Так, успокаивая себя, подавляя щемящую тревогу, которую всякий раз вселял в него металлический голос Левитана, будто стальным щитом пытающийся прикрыть душу всего народа, попавшего в большую беду, Муромцев с головой ушел в дела не очень важные, но совершенно конкретные: достать, устроить, встретиться, выслушать, прочитать, договориться, в дела, которые в многообразии своем представляли теперь смысл существования Муромцева, смысл его жизни в глубоком тылу. И чем больше было этих дел, чем теснее смыкался их пестрый хоровод вокруг Дмитрия, чем, наконец, труднее, неподатливее оказывались дела, требующие своего разрешения, тем легче становилось ему шить.

Было уже довольно поздно, когда, отсидев первый акт «Варваров», Муромцев отправился в гостиницу к литовцам. Он вручил туго перевязанную кипу бумаги Людасу Константиновичу, и тот прижал ее к груди как младенца, завернутого в голубое одеяльце.

— Спасибо, преогромнейшее спасибо, Дмитрий Иванович, — говорил Гира, ласково поглаживая пальцами шероховатую кромку бумажного пакета. Торопливо развязал шпагат, снял первый лист, посмотрел на свет: — Отличная бумага, и как это вам удалось раздобыть ее столь быстро!

Бронислава Игнатьевна улыбнулась.

— Ну вот, Людас, можешь теперь писать сколько захочется. И совсем, как видишь, не нужно было загружать наши чемоданы бумагой. — Было что-то материнское в ее взгляде, устремленном на мужа. Мол, вот и получил игрушку, ну и забавляйся ею, пока есть возможность.
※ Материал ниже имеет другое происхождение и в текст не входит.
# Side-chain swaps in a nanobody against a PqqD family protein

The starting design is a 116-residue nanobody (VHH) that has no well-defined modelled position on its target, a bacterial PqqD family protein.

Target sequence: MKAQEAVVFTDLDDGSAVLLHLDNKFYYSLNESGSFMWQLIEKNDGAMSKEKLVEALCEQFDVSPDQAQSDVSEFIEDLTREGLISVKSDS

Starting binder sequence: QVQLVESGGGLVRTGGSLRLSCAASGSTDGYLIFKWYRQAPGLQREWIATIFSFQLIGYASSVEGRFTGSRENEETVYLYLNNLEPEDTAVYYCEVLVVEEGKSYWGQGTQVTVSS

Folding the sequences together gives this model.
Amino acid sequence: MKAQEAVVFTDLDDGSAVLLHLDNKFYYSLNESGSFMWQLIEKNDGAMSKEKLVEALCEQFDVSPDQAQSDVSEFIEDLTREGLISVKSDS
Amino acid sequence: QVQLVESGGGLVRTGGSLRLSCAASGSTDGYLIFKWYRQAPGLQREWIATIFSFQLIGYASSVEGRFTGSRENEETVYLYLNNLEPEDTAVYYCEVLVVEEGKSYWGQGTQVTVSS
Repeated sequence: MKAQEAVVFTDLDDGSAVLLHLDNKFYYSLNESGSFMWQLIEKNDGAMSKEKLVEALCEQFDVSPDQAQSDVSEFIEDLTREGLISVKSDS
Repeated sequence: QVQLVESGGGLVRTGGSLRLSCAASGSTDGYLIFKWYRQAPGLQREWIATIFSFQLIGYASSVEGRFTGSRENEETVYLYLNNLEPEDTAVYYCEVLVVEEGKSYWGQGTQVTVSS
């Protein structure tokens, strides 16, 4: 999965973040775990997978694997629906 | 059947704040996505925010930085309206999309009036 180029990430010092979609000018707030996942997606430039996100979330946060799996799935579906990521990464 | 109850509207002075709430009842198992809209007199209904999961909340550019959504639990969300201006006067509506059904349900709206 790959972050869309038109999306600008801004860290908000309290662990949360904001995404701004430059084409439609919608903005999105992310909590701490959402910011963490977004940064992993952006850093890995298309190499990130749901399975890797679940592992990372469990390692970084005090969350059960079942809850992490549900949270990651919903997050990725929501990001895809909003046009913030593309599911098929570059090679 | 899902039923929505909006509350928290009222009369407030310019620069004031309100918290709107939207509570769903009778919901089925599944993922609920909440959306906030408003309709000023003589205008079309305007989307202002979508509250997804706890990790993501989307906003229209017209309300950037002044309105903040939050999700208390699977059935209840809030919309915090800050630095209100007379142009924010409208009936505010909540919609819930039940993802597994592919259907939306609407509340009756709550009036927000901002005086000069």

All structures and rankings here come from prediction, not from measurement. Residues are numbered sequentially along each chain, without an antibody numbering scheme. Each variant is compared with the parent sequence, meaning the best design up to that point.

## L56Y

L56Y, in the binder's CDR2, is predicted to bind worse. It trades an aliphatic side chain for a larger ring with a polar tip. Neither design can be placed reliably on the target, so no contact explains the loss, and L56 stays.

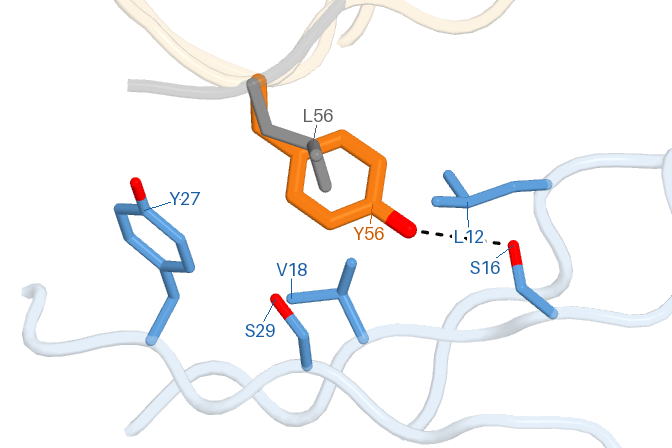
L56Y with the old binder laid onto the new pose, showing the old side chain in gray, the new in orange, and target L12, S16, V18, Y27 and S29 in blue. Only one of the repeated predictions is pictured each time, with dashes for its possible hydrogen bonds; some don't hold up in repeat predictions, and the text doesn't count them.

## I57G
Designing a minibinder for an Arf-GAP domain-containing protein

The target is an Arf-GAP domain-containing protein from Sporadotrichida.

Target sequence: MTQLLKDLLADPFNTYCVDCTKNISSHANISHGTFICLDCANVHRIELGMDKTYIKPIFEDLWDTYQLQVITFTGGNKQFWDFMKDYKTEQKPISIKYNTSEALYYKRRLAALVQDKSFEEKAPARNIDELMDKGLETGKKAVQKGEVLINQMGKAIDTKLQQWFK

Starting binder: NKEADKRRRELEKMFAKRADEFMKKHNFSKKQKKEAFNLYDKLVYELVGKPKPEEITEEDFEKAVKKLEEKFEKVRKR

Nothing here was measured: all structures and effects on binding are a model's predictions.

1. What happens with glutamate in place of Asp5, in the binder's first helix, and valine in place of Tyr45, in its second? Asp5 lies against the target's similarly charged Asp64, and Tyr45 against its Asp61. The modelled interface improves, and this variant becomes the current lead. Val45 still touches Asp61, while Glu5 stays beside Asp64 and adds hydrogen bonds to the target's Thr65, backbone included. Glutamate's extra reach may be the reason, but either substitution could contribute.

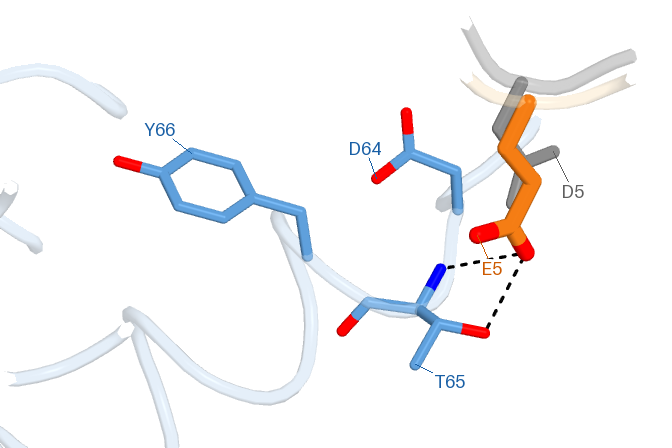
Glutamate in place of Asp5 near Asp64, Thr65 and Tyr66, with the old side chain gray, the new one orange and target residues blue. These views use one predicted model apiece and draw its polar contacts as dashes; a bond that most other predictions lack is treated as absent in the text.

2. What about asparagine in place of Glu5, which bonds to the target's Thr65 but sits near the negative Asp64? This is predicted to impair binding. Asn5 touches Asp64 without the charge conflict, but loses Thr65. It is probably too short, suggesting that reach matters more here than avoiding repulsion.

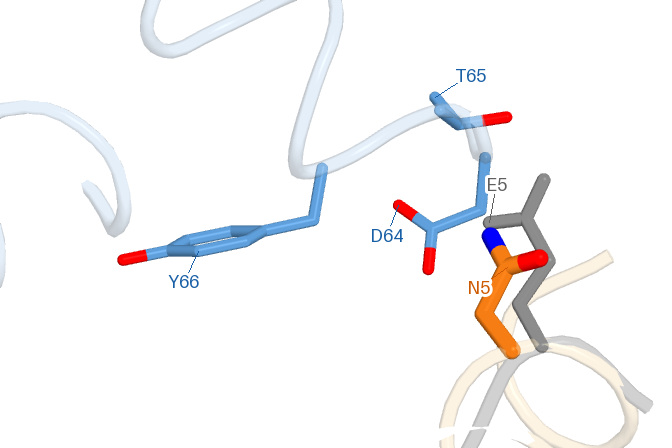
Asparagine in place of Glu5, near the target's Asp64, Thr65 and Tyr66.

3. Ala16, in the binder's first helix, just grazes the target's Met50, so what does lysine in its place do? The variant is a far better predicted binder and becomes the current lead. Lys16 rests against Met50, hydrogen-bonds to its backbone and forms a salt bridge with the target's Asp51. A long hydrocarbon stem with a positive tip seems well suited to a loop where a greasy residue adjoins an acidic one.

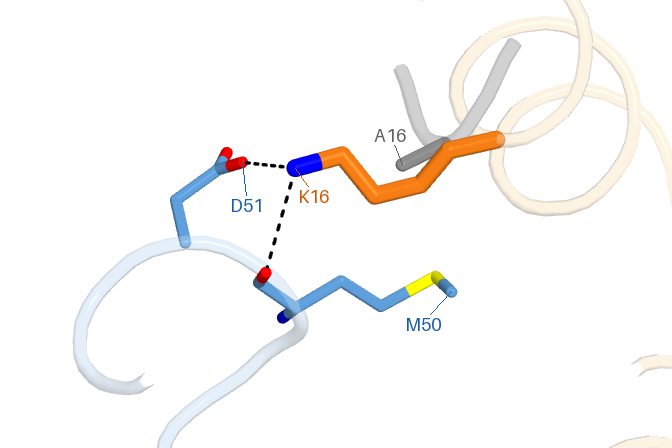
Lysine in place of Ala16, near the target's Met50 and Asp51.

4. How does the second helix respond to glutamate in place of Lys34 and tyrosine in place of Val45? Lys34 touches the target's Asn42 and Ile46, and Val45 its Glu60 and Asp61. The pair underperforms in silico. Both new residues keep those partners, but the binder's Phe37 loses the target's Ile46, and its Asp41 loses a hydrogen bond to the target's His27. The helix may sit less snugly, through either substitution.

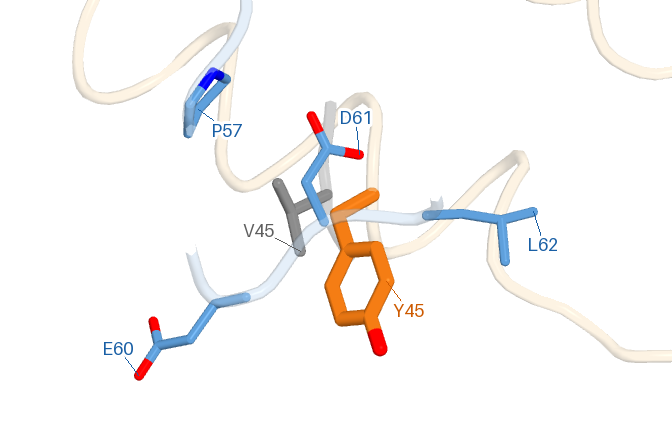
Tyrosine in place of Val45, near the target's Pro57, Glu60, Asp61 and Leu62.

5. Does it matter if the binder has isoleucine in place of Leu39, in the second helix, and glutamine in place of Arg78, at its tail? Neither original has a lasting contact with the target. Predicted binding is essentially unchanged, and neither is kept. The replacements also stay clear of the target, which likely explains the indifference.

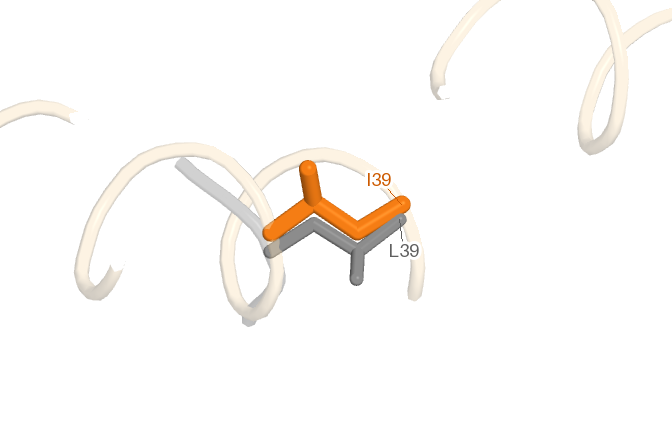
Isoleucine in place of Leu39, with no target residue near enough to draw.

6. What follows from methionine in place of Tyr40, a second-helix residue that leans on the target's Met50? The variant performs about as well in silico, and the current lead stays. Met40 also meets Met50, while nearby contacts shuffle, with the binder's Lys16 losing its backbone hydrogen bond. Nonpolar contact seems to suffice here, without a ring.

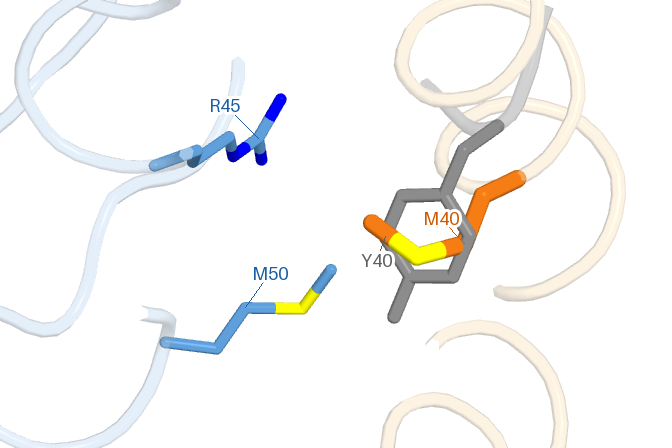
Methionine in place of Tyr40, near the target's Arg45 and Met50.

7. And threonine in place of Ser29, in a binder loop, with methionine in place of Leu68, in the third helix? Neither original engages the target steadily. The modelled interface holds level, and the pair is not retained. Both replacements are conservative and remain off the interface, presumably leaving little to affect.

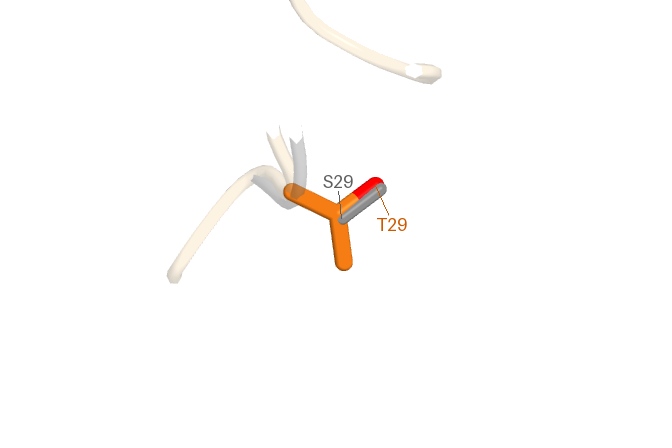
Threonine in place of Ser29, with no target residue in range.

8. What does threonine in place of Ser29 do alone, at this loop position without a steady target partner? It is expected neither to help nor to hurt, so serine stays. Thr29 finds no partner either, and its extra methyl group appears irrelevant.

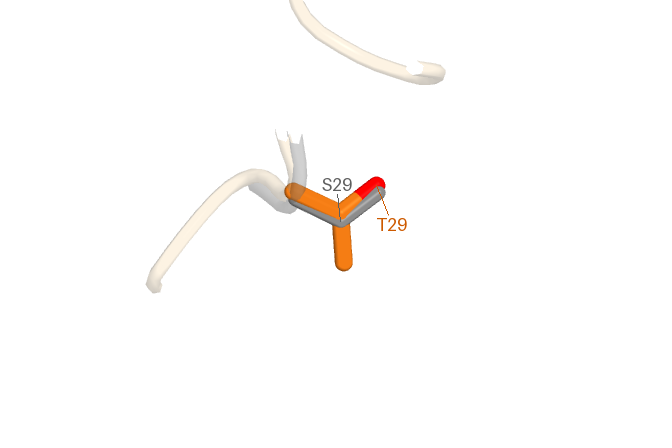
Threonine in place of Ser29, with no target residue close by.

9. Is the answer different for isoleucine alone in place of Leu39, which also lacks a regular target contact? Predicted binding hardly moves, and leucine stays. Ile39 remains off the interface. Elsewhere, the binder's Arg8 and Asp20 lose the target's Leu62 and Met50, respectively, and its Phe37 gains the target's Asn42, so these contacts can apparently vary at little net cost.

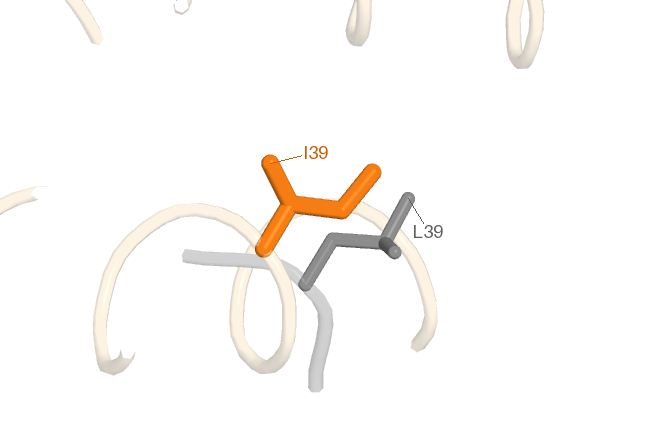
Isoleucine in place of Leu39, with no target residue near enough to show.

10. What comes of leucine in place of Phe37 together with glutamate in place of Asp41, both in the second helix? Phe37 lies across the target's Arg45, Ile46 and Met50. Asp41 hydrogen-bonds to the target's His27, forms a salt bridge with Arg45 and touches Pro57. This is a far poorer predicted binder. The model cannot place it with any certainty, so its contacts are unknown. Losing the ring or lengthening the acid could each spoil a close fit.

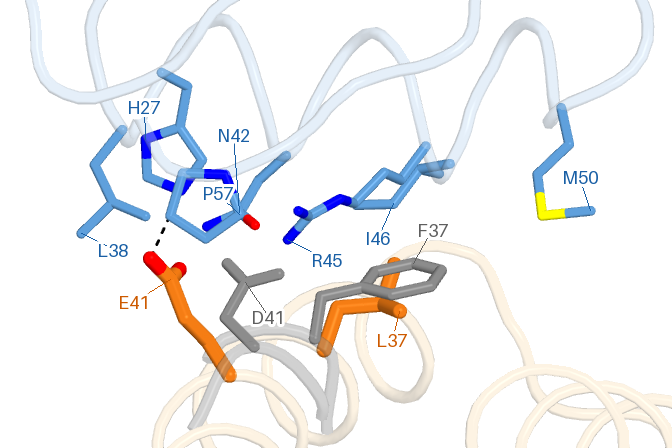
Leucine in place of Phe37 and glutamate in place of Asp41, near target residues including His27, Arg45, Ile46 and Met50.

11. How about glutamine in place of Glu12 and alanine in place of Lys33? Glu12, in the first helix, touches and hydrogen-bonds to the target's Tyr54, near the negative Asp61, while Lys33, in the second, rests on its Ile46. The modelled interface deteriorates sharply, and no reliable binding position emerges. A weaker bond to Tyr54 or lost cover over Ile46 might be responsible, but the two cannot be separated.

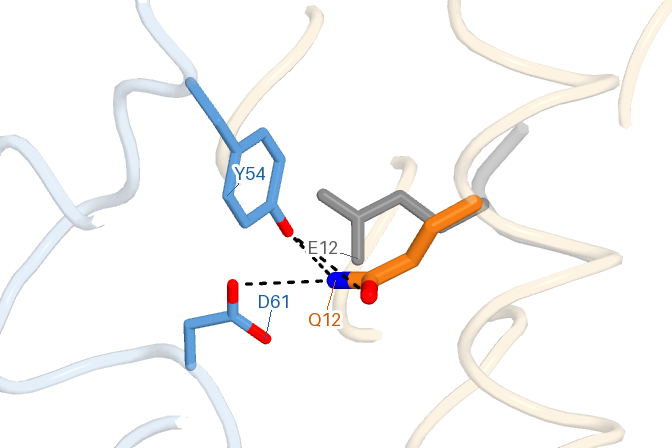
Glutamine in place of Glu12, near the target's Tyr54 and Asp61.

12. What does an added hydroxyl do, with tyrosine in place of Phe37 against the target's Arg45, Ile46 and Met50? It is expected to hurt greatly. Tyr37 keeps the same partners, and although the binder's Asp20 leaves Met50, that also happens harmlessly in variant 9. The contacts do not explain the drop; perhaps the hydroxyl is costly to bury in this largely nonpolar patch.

— Бронислава Игнатьевна, — сказал Муромцев. — Если хотите, то уже с завтрашнего дня можете обедать в нашей театральной столовой. Кормят, понятно, неважно, по-военному, но и булочки иногда бывают… Конечно, товарищи Нерис и Венцлова тоже прикреплены.

И, уже прощаясь, вспомнил:

— Да, и успокойте Саломею Нерис. Все эти разговоры о районах — абсолютная чепуха. Я узнавал.

Домой он попал в самый ответственный момент.

На искусном сооружении из всех привезенных чемоданов, как на двуспальной кровати, раскинулись и уютно посапывали Галя и Оля.

Лиля выполняла сложный акробатический номер, пытаясь примоститься на самом краешке, да так, чтобы не потревожить своих девочек.